§ **YOUR GOAL**:
Take the data below and filter it for lines containing the word "bacterial"; show each line found.

§ **PROVIDED RECORDS**:

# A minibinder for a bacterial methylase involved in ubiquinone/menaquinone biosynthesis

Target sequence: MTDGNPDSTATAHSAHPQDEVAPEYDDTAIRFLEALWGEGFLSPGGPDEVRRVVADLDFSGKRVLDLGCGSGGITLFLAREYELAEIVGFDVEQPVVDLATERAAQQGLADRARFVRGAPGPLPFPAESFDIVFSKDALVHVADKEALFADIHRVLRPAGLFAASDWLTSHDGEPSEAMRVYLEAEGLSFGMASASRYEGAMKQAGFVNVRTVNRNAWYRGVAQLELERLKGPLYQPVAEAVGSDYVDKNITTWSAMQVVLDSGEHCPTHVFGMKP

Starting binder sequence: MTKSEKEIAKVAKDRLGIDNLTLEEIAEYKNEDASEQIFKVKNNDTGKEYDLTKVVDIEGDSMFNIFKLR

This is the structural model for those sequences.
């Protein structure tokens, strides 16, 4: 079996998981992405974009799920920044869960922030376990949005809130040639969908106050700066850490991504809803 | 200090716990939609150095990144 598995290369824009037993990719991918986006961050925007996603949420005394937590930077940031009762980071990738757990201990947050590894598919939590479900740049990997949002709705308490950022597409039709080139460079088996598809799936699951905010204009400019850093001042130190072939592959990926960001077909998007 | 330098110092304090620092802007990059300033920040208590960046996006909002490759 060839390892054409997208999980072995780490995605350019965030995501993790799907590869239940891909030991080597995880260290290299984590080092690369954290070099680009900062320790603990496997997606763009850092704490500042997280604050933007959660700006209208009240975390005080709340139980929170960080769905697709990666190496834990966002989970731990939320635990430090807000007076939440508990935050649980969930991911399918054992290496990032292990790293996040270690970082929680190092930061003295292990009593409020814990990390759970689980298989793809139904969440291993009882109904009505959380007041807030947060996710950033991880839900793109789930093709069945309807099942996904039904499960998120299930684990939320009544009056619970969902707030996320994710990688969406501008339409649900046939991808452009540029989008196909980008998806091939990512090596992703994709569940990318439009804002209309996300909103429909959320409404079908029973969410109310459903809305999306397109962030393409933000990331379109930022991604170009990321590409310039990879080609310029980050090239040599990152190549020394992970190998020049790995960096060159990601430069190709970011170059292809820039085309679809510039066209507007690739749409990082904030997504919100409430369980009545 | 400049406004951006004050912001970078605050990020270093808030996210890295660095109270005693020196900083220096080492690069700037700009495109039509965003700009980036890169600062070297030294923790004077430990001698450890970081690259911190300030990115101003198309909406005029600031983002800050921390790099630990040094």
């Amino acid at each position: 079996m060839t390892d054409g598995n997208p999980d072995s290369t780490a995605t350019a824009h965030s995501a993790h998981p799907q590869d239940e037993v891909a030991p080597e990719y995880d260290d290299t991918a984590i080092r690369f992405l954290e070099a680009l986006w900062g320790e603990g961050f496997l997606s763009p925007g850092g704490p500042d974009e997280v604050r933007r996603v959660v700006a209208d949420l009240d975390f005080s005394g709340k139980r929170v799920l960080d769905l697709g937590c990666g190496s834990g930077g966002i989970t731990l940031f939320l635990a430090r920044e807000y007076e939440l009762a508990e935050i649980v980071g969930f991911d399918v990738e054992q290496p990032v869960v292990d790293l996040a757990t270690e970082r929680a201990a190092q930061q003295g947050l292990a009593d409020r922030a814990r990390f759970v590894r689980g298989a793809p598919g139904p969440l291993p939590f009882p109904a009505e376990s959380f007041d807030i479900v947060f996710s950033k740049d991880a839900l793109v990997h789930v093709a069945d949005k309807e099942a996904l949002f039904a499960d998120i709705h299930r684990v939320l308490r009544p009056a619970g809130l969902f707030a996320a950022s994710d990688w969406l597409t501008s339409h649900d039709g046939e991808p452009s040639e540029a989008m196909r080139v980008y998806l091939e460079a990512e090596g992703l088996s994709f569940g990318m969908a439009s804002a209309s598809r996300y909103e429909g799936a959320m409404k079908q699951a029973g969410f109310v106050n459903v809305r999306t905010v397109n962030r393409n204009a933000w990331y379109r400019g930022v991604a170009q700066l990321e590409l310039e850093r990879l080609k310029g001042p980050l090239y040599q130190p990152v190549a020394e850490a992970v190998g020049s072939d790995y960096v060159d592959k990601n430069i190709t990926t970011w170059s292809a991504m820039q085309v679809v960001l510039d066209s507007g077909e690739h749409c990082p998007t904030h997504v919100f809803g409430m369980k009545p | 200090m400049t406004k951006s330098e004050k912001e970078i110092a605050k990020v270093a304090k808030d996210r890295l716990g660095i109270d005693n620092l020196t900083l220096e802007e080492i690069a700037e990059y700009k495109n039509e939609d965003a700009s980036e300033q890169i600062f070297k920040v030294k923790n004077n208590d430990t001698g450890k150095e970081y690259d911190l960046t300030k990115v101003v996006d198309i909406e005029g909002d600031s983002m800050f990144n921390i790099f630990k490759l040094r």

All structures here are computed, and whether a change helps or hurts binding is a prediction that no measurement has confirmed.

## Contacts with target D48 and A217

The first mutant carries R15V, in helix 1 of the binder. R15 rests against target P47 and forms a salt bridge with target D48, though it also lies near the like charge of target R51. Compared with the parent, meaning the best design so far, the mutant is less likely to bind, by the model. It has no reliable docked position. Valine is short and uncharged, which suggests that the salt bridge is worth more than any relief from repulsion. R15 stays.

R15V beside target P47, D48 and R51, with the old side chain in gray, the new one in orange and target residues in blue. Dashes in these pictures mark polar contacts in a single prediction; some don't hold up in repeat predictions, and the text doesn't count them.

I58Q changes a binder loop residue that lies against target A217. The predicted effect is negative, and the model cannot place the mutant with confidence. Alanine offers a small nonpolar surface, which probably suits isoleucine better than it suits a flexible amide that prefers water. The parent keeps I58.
* * *
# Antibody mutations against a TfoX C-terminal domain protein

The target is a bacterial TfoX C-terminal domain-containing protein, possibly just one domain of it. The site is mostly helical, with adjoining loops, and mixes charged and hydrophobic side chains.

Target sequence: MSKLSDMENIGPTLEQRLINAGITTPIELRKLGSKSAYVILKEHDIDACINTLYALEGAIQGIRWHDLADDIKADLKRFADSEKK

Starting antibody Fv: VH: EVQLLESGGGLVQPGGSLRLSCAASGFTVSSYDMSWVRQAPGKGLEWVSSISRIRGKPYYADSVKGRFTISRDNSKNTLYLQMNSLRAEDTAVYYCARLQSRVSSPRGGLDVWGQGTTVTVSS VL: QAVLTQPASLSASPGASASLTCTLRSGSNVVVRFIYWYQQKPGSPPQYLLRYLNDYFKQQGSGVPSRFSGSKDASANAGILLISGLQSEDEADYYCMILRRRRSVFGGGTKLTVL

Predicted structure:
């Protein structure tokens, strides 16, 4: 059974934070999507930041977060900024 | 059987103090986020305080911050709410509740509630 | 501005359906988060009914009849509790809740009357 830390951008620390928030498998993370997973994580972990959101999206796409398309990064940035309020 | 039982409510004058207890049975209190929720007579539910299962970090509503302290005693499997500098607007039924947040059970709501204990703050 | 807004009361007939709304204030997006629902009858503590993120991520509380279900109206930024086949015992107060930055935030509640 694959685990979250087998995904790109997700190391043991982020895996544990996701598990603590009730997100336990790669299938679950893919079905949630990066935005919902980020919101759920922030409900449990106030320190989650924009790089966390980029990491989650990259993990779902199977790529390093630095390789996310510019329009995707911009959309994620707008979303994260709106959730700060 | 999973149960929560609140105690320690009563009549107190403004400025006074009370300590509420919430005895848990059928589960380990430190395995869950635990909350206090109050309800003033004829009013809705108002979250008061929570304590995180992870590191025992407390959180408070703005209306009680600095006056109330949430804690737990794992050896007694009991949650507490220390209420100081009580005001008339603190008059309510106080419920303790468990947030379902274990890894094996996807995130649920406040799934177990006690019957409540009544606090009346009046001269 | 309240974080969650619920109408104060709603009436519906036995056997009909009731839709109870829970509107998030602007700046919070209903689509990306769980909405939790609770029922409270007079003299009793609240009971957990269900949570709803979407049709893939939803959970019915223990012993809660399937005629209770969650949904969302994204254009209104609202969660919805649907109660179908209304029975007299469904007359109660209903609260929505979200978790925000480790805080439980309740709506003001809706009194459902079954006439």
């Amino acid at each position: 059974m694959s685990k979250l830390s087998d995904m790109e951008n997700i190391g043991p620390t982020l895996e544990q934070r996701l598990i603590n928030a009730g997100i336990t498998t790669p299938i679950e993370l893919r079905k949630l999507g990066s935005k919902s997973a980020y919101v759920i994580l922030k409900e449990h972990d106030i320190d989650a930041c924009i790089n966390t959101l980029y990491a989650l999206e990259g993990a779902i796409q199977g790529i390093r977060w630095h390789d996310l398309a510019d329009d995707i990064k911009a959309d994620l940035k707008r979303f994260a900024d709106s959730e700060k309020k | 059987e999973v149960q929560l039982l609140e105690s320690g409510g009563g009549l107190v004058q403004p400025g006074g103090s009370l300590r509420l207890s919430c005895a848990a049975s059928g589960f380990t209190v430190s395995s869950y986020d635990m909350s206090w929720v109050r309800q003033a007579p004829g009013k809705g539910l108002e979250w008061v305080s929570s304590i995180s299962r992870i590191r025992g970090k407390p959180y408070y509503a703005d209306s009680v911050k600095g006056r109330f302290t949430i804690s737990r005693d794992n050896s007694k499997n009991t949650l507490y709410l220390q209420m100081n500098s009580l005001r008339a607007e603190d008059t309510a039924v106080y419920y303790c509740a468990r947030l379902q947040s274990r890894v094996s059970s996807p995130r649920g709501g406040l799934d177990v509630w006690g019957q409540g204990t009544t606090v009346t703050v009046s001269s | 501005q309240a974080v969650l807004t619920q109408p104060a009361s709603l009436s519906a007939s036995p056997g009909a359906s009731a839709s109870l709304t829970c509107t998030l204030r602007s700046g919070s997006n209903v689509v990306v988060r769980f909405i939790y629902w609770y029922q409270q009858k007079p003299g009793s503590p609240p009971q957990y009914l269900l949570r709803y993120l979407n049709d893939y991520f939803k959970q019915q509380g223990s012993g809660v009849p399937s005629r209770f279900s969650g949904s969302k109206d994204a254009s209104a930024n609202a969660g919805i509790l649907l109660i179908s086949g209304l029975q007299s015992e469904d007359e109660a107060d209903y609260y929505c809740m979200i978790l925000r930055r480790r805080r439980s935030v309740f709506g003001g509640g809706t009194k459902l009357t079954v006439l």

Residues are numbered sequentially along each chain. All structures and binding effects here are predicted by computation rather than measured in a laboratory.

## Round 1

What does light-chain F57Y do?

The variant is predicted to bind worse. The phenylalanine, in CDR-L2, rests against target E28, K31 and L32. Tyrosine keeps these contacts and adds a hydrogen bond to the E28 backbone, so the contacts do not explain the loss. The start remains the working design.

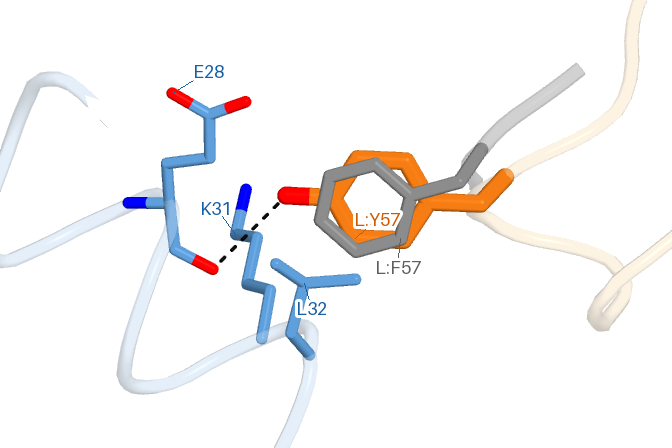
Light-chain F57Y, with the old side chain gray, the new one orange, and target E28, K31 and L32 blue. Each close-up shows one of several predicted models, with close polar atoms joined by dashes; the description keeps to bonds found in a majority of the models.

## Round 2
* * *
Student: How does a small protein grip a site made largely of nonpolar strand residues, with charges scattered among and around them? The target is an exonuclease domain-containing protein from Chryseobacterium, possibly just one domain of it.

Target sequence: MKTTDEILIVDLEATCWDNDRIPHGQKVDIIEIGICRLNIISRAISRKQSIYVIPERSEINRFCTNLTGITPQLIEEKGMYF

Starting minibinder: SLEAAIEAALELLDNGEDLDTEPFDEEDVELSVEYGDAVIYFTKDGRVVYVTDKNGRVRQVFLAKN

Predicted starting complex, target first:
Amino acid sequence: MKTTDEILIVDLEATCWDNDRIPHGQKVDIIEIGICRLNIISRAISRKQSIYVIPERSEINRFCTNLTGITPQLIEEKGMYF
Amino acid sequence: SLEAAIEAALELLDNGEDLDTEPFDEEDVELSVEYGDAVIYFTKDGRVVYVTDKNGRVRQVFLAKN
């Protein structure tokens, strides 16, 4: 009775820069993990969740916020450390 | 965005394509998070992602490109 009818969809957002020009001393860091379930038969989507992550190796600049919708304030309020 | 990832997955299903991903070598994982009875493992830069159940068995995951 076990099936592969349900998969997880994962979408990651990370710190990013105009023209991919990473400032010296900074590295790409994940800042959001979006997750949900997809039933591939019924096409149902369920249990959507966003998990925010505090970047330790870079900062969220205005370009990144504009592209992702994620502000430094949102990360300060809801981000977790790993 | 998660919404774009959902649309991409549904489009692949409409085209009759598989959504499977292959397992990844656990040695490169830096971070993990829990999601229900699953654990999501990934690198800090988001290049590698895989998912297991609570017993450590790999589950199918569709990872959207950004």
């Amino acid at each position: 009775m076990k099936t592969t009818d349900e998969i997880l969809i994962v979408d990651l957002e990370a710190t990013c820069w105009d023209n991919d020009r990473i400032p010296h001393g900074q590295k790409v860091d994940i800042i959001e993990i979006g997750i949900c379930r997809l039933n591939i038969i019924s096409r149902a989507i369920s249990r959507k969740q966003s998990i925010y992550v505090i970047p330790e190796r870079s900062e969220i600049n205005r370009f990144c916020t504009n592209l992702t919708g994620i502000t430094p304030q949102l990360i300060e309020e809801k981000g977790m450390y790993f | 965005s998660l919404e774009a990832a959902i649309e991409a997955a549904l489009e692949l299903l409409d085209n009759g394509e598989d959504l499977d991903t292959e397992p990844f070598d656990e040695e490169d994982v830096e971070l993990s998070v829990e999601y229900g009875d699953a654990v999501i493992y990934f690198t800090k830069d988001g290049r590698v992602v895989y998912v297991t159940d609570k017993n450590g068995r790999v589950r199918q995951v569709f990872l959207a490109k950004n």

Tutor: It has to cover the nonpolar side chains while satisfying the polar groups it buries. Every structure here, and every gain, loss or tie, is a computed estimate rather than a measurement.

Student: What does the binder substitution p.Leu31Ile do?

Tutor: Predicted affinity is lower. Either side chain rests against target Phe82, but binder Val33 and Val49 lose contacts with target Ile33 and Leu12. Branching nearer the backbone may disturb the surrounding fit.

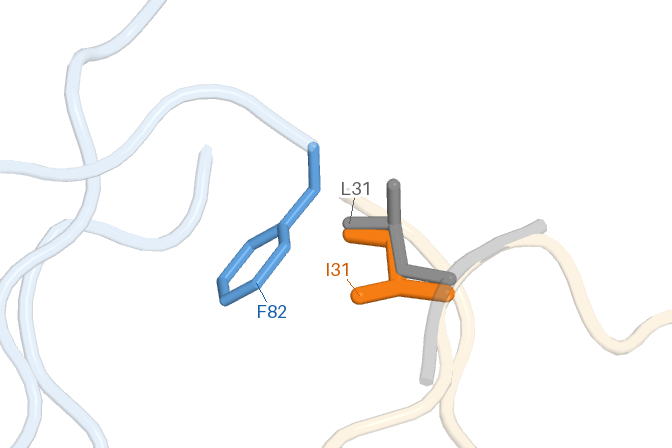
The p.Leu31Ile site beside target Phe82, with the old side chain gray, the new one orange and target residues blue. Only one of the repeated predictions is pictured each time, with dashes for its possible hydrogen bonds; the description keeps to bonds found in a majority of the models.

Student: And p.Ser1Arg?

§ **REPLY TO THE EXERCISE**:
# A minibinder for a bacterial methylase involved in ubiquinone/menaquinone biosynthesis
The target is a bacterial TfoX C-terminal domain-containing protein, possibly just one domain of it. The site is mostly helical, with adjoining loops, and mixes charged and hydrophobic side chains.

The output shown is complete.